## Exercise aim:
Going through the data below, copy out each line where the word "acid" shows up.

────

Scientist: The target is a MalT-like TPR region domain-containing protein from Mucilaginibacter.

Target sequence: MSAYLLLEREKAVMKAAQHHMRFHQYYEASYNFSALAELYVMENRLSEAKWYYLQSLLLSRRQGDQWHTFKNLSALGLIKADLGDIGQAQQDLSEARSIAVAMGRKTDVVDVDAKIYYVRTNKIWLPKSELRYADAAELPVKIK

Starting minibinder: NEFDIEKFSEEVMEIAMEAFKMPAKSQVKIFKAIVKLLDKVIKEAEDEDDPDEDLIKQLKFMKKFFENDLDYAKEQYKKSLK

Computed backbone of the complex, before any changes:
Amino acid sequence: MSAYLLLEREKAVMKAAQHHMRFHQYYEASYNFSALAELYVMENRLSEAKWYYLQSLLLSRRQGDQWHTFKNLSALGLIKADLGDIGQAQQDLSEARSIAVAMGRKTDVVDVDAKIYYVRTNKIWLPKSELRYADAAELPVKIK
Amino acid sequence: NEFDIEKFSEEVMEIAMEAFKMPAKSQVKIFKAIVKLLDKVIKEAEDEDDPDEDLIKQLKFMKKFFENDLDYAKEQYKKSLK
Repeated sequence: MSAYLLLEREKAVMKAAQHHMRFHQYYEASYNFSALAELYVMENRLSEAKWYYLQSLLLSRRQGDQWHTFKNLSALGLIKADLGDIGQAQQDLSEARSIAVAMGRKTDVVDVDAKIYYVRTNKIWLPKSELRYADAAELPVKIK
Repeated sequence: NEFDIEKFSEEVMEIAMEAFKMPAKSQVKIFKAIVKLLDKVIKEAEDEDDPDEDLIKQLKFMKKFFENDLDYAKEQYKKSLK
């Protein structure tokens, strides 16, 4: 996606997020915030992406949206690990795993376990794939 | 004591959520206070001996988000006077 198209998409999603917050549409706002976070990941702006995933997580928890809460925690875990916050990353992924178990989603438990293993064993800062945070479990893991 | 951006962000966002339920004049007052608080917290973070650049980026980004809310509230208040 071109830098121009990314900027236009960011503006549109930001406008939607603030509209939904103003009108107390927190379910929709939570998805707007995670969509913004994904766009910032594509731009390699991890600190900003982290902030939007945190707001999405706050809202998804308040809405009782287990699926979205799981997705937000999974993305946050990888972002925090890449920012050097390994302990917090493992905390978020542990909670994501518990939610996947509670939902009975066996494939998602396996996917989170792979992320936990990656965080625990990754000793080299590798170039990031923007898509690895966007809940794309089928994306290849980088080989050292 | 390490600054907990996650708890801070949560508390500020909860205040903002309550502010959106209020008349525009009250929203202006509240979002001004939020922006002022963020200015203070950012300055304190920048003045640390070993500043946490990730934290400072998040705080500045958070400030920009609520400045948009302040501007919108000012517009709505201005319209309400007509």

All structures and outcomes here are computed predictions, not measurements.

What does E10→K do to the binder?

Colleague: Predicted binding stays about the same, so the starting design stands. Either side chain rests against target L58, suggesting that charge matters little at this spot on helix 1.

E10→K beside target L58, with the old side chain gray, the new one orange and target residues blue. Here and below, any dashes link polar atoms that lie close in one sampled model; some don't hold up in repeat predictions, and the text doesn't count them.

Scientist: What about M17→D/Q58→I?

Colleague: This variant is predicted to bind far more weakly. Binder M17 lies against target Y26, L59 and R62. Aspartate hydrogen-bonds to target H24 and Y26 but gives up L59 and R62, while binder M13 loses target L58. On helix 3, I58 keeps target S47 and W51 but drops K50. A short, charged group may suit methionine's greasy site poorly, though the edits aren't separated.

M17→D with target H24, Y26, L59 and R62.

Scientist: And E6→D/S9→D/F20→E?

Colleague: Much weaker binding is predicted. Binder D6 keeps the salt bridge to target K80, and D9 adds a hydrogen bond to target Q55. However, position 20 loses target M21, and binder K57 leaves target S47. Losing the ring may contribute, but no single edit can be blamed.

────

## Written response:
Amino acid sequence: MSAYLLLEREKAVMKAAQHHMRFHQYYEASYNFSALAELYVMENRLSEAKWYYLQSLLLSRRQGDQWHTFKNLSALGLIKADLGDIGQAQQDLSEARSIAVAMGRKTDVVDVDAKIYYVRTNKIWLPKSELRYADAAELPVKIK
Amino acid sequence: NEFDIEKFSEEVMEIAMEAFKMPAKSQVKIFKAIVKLLDKVIKEAEDEDDPDEDLIKQLKFMKKFFENDLDYAKEQYKKSLK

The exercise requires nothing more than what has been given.